Ondertussen groeide ik snel op en werd flink en stralend van gezondheid. Slechts zelden, en dan nog heel vluchtig, dacht ik aan het ouderlijke huis en alles wat daarbij behoorde. Wat vader mij geleerd had verdween zo goed als geheel uit mijn herinnering. Door de nonnen werden we in allerlei kennis en praktische dingen onderricht. Wat het onderwijs betreft, daar was niets op aan te merken, maar ondertussen was ik geheel rooms geworden. Tenslotte bevredigde de eenvoudige kinderspelletjes, de mooie handwerken en wat dies meer zij ons niet meer. We verlangden naar de tijd dat we het klooster zouden mogen verlaten en de wereld in gaan. Van de ellende van de oorlog hadden wij weinig vernomen en we hadden er geen vermoeden van hoeveel armoede en ontbering er overal geleden werd, terwijl wij zorgeloos onze tijd doorbrachten.
Toen ik ongeveer zestien jaren oud was, kwam op een dag een edelman, Hallerström geheten, zijn dochter Thekla halen, om haar mede te nemen naar zijn slot aan de oevers van de Donau. Hij gaf haar toestemming één van haar vriendinnetjes mede te nemen. Zij koos mij en de moeder overste stemde hier mee in, temeer daar zij niet goed wist wat zij met mij aan zou moeten vangen als ik de school ontgroeid zou zijn.

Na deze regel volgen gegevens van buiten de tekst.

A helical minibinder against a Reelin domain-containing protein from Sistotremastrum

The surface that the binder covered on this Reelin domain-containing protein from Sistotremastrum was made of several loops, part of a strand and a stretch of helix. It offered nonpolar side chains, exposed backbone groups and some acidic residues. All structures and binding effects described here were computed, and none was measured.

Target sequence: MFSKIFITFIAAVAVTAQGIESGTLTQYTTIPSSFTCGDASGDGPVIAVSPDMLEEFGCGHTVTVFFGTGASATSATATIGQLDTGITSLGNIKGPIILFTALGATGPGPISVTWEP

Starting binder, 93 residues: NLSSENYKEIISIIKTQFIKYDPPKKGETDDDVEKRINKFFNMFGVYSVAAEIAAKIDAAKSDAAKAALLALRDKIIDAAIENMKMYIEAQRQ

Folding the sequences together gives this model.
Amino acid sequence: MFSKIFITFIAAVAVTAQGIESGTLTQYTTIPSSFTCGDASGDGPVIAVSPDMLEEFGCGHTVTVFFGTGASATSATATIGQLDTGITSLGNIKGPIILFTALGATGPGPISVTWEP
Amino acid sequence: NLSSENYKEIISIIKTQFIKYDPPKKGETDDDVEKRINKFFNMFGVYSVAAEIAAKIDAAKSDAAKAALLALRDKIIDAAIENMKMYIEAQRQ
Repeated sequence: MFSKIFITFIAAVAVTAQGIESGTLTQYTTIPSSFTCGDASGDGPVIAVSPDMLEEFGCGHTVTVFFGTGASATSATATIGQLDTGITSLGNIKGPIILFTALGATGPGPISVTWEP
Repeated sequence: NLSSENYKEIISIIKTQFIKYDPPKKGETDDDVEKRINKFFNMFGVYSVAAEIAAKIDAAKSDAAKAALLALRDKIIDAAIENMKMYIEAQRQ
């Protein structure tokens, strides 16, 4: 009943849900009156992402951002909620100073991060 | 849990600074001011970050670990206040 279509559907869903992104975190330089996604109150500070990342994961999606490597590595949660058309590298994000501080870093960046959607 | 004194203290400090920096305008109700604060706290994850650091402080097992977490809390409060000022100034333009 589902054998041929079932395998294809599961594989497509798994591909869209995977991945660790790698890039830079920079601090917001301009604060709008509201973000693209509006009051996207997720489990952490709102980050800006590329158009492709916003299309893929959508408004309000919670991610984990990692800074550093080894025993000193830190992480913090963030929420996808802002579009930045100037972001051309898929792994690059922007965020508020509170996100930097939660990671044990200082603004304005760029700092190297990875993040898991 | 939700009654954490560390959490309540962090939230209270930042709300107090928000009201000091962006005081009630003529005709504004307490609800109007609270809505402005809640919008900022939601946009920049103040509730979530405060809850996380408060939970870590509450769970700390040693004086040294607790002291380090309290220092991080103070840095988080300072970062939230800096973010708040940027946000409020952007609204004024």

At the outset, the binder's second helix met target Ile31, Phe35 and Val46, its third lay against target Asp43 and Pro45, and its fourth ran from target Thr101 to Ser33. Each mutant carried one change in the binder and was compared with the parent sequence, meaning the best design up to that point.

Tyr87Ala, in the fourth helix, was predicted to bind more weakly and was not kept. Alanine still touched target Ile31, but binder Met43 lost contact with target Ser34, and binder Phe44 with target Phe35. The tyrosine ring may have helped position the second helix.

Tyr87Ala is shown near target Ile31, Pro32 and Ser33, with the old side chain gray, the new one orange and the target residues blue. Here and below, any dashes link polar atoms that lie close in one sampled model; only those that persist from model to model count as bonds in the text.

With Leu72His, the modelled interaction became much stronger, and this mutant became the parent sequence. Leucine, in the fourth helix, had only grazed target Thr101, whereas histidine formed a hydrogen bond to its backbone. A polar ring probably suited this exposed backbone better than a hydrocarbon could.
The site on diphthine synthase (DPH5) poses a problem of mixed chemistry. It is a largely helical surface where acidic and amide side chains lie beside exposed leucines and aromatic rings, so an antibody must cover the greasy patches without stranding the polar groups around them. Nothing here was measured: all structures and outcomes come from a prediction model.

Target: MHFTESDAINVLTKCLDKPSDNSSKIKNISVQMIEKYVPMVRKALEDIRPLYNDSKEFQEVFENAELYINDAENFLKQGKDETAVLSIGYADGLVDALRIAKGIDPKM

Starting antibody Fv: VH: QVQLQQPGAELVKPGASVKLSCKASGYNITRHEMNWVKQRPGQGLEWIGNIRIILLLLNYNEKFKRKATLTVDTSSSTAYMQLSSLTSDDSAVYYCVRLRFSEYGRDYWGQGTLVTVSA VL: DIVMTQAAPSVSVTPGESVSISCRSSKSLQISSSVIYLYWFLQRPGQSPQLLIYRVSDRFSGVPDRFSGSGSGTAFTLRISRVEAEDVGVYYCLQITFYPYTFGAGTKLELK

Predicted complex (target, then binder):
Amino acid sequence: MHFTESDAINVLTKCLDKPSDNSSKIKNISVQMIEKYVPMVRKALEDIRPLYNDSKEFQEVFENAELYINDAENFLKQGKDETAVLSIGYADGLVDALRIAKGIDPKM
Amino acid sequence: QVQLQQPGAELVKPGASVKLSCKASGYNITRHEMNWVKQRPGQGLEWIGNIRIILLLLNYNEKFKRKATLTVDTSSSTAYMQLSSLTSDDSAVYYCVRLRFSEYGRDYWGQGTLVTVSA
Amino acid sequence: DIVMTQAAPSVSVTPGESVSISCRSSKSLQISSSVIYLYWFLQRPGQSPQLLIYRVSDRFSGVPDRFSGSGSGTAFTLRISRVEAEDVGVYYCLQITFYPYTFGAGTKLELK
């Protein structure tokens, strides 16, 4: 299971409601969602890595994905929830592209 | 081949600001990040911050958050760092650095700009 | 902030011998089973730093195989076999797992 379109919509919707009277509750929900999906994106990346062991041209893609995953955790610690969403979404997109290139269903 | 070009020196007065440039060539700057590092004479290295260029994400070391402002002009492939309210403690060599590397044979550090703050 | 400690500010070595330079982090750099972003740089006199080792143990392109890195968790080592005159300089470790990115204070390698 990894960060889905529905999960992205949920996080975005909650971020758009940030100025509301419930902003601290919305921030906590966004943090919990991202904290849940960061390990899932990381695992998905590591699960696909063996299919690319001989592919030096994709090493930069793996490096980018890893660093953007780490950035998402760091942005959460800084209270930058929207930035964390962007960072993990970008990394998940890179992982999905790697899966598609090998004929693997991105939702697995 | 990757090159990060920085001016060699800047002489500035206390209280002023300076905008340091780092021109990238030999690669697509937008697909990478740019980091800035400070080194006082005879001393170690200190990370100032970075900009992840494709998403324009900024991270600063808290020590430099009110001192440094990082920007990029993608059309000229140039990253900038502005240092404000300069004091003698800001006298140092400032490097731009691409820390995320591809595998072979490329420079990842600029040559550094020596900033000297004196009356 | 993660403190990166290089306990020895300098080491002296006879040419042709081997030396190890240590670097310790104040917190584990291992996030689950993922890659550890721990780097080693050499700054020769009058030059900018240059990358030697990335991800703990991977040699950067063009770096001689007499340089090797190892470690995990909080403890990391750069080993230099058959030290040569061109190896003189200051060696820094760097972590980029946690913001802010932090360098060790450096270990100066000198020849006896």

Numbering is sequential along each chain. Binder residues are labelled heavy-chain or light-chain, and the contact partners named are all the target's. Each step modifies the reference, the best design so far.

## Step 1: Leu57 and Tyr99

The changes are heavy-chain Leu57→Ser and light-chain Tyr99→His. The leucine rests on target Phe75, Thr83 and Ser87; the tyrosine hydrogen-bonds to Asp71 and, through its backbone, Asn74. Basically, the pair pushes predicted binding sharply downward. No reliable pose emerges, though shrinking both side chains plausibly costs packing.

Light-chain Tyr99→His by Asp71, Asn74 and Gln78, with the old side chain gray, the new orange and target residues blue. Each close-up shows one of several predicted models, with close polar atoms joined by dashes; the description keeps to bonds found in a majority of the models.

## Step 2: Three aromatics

Zelf wilde ik wat gaarne het klooster verlaten, niet omdat de godsdienst mij kwelde, maar om de wereld in te kunnen trekken en te gaan genieten van het schone wat het leven biedt.
Vandaar dat ik het afscheid zeer licht opnam en mij bijzonder verheugde toen ik met Thekla in de reiskoets zat, begeleid door enige jonkers te paard, die ons allerlei beleefdheden bewezen, waaraan zij dwaze vleierijen toevoegden, die onze jonge oren en harten maar al te gaarne opvingen.